By David Gushee
Last Wednesday, I attended my first Ash Wednesday Mass since…. Well, actually, though I grew up Catholic, I have no memory of ever having attended an Ash Wednesday service.
While these days I feel more happily Baptist than at any time since the naïve days of 1978, when I was a new Baptist convert and had never heard of “Baptist Battles,” I have also found myself hungry to reconnect with the piety of my Catholic childhood. Maybe I am finally in the process of weaving together the elements of both Christian traditions into my life, rather than viewing my Catholic childhood as entirely left behind.
This is the background to my decision to join with my wife, Jeanie, in actually doing Lent in the classic fashion this year. It helps that our pastor is leading our church through the seven last words of Christ in the series of messages leading up to Easter. Meanwhile, my Bible study class is reading through the last chapters of Luke. At First Baptist Church of Decatur, Ga., this is for us a Lenten season with intentional focus on the Passion of our Lord Jesus Christ.
But there’s more. This Lent Jeanie and I both made a vow to live without sweets or desserts of any kind. We are also fasting from meat on Fridays. These are vows, not hopes, wishes or guidelines. Maybe such vows are not important. Maybe they are really important.
What attracts me to serious Lenten observance and to these vows this year? I think it’s a culmination of a number of things.
Jesus is my model and my Lord. He left heaven’s glory and came to earth in the form of a servant. He daily laid aside whatever he personally might have desired to pursue the Father’s calling on his life.
He set his face toward Jerusalem, knowing that betrayal, suffering and death awaited him there. His ability to follow his calling even unto death was the product of a lifetime of disciplined preparation. He learned how to do what he was called to do. We see a significant moment in that learning process in the temptation account. But surely that was not the only occasion.
So I fast from my much-beloved sweets and Friday meat because I want to be more like him in his embodied discipline. I want to develop the habit of faithfulness in this small matter that perhaps I might learn how to be more faithful in larger matters.
Christ’s path to the Cross makes me think of the kind of world it must be, that the suffering and death of Jesus would be the only sufficient means of its redemption. Ours is a Cross-shaped faith because we live in a Cross-shaped world.

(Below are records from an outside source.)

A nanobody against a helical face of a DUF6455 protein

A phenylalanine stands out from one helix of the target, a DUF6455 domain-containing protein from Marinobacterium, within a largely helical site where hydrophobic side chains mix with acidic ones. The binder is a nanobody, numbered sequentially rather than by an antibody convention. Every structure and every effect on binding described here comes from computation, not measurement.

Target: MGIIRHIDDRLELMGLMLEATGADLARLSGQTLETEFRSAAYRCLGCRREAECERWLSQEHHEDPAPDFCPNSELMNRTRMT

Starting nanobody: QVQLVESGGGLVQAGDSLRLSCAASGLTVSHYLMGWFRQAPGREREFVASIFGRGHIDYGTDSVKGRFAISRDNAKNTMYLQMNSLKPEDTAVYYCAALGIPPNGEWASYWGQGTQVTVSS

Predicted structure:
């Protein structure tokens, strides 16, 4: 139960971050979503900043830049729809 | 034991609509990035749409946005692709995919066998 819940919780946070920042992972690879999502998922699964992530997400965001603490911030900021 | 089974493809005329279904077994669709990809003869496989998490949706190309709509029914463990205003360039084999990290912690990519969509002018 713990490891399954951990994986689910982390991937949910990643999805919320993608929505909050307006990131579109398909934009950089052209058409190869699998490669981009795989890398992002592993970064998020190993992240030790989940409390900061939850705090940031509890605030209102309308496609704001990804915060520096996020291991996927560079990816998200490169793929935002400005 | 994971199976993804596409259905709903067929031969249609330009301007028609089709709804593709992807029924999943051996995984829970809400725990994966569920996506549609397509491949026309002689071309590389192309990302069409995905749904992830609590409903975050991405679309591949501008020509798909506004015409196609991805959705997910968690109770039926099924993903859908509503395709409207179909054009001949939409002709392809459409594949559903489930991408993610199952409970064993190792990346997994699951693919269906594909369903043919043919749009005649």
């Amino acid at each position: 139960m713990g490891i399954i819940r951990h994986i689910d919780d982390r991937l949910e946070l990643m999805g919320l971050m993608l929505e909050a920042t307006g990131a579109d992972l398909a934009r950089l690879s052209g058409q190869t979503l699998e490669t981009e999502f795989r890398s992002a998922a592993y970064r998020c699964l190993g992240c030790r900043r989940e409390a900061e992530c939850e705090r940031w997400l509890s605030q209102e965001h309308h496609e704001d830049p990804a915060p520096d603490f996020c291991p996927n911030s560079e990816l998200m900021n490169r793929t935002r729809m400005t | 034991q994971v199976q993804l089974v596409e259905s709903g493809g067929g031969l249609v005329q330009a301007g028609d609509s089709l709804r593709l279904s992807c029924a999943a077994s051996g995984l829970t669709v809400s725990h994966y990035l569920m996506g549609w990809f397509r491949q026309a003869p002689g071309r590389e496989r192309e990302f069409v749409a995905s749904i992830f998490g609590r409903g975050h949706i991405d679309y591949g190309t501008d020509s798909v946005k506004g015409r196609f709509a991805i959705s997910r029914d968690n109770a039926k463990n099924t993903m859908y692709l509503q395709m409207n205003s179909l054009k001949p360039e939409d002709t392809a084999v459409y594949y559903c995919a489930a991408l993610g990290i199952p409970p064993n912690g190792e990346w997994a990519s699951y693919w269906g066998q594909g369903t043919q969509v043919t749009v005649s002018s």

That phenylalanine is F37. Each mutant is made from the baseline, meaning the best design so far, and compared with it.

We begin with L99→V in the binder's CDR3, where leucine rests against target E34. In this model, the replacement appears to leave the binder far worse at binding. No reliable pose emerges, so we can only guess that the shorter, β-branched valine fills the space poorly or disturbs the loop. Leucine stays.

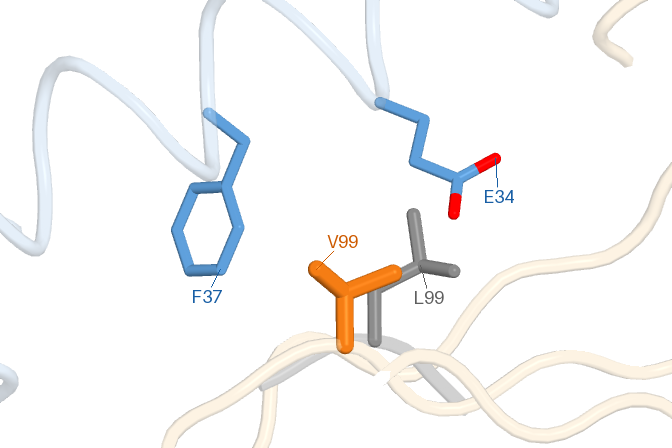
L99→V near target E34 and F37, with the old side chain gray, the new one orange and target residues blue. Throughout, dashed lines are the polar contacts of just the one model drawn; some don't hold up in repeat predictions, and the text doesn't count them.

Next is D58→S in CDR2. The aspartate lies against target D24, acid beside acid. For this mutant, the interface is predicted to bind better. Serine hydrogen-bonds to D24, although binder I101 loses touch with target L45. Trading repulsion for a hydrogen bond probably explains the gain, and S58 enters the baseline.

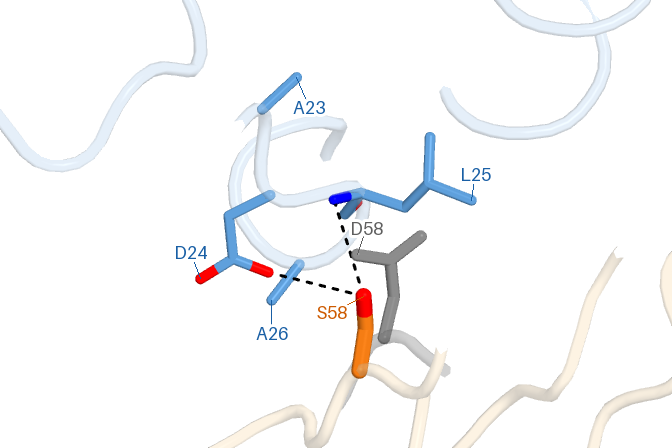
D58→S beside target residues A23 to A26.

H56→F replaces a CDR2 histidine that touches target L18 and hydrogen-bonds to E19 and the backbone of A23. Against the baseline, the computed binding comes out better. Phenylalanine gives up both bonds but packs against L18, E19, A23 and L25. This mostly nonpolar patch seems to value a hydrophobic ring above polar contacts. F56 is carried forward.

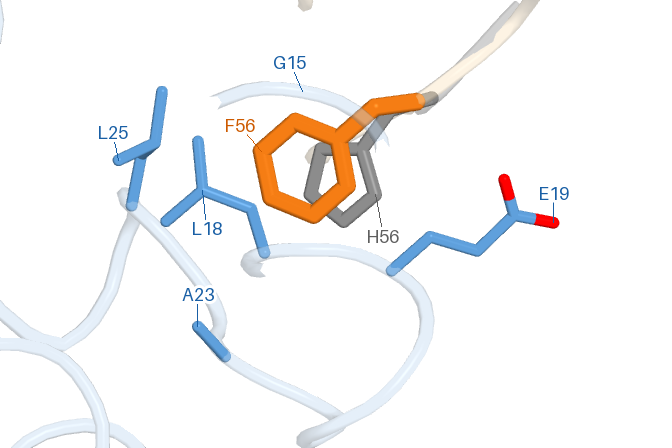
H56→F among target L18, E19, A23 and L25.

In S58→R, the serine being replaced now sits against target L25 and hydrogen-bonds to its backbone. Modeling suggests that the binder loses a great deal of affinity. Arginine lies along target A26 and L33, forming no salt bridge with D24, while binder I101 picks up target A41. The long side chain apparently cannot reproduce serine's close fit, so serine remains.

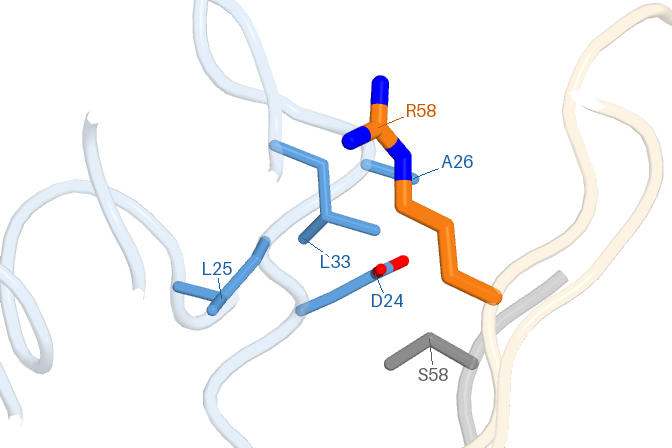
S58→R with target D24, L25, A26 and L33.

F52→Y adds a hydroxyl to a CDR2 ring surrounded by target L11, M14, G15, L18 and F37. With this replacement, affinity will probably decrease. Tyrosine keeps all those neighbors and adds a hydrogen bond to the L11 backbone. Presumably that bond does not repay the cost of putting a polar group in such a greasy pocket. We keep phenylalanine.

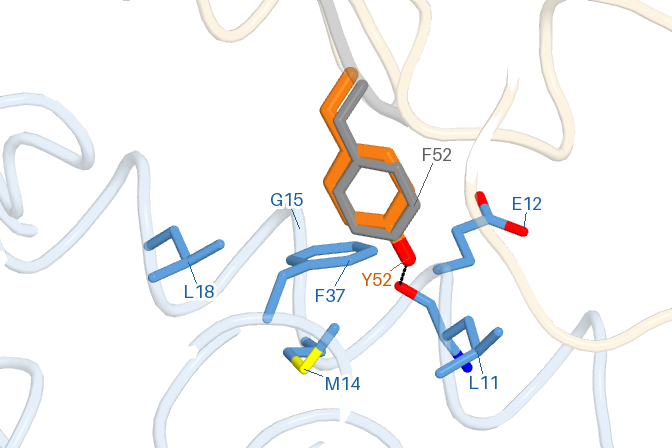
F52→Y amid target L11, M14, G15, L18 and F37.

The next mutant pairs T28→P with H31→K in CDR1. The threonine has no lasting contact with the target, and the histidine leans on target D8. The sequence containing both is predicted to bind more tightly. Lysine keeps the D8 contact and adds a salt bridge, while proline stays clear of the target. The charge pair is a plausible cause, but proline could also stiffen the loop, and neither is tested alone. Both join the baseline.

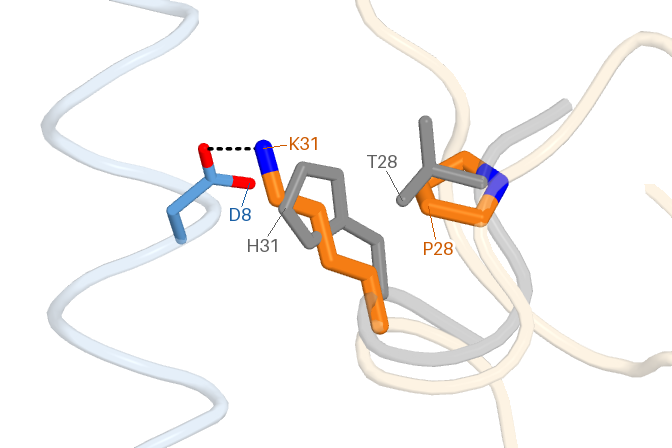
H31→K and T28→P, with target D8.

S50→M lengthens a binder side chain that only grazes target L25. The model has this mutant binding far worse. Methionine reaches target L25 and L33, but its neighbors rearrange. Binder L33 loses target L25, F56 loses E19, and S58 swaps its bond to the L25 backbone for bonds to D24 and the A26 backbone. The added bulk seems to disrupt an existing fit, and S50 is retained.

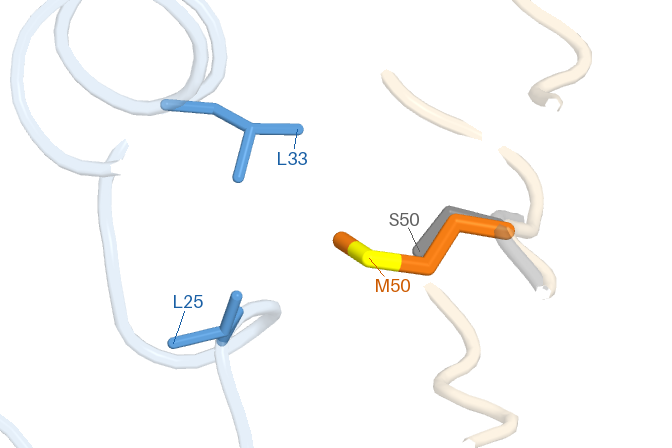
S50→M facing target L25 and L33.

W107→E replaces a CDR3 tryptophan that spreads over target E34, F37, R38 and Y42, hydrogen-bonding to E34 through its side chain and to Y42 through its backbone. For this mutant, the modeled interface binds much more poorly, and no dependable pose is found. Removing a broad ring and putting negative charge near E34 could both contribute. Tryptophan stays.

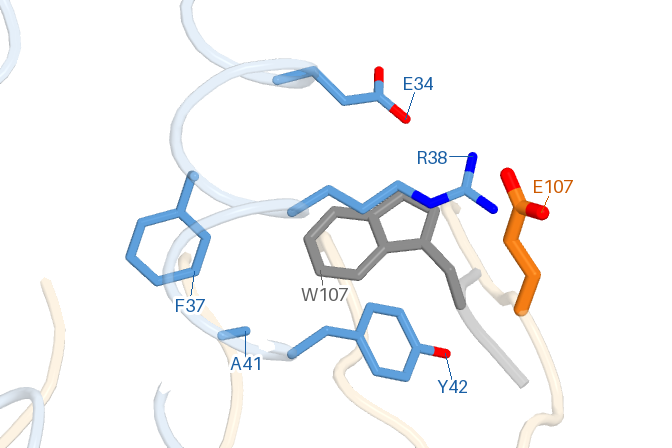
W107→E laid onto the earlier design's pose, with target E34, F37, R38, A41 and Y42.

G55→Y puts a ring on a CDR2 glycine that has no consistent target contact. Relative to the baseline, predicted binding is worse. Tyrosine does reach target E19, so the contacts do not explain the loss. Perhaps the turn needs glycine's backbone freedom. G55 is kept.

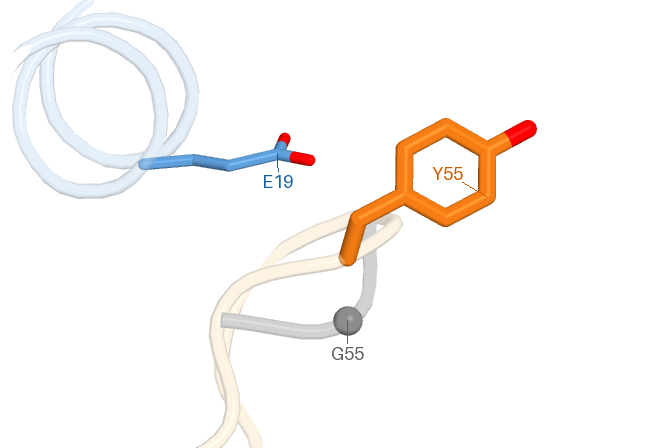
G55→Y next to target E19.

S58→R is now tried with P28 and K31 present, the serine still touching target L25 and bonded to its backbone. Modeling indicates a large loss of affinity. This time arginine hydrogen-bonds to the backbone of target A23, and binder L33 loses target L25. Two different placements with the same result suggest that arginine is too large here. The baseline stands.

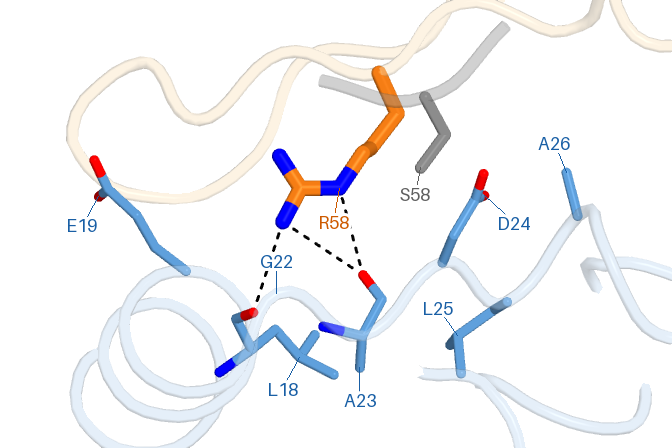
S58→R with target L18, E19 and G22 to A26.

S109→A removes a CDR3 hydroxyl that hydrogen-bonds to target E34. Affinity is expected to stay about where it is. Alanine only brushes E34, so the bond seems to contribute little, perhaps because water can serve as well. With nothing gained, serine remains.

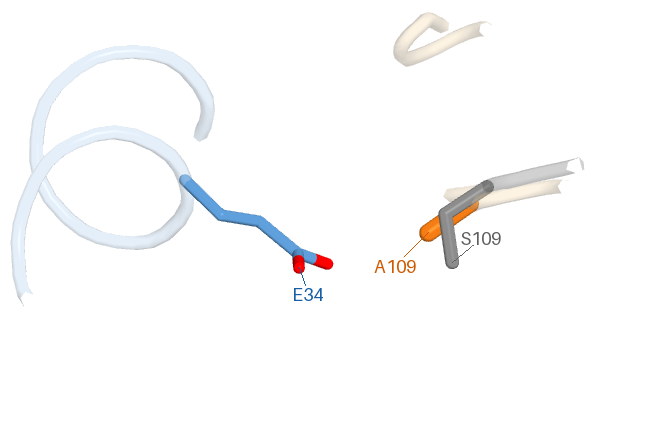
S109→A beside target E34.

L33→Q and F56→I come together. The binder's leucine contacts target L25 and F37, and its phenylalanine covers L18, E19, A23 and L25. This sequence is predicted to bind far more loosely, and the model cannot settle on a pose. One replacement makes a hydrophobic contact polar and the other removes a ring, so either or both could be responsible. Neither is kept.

A sinful, suffering, broken world requires a suffering, broken Savior whose love alone is sufficient to bear its sin. And so the headlines from Libya and Japan are all too fitting in this season. The strafed and the bombed, the drowned and the irradiated of our world … a crucified God makes sense in a world like this.
The Ash Wednesday Mass that we attended emphasized repentance. But this was not a morbid self-flagellation session. The focus was repentance-unto-recommitment. When the cross-shaped ashes were inscribed on our foreheads, the celebrant said, “Repent, and live the gospel.”
Lent in the Christian tradition is a season of self-examination, a kind of inward turning, not for its own sake, but for the sake of a deeper and truer life of discipleship. God knows that there is enough sin in my life that six weeks of deeper self-examination is timely in any season. When I felt those ashes on my forehead, I thought: “Christ died for me, dying sinner that I am. These ashes feel right.”
The priest told us that Lent is a season of witness to our faith. That is one reason why the tradition forbids washing off the ashes until the end of the day. Jeanie and I went out for dinner and a bookstore trip after church and were, inevitably, asked about what the ashes meant. It reminded me that most Christians, most of the time, wear no visible sign of their identity in Christ — unlike people of most other major world religions.
One of the most common refrains of Protestant religion is something like this: “Christ did it all for you. There’s nothing you can do to earn his favor. Accept his forgiving grace.” Even today, it seems we still fear “works-righteousness,” that scourge of five centuries ago, more than anything else.
It may just be me, but I like this experience of one season of the year in which I believe that following Christ requires something concrete and bodily from me, toward God. Maybe this is more the need of our era than ancient worries about works-righteousness. It is my need, anyway.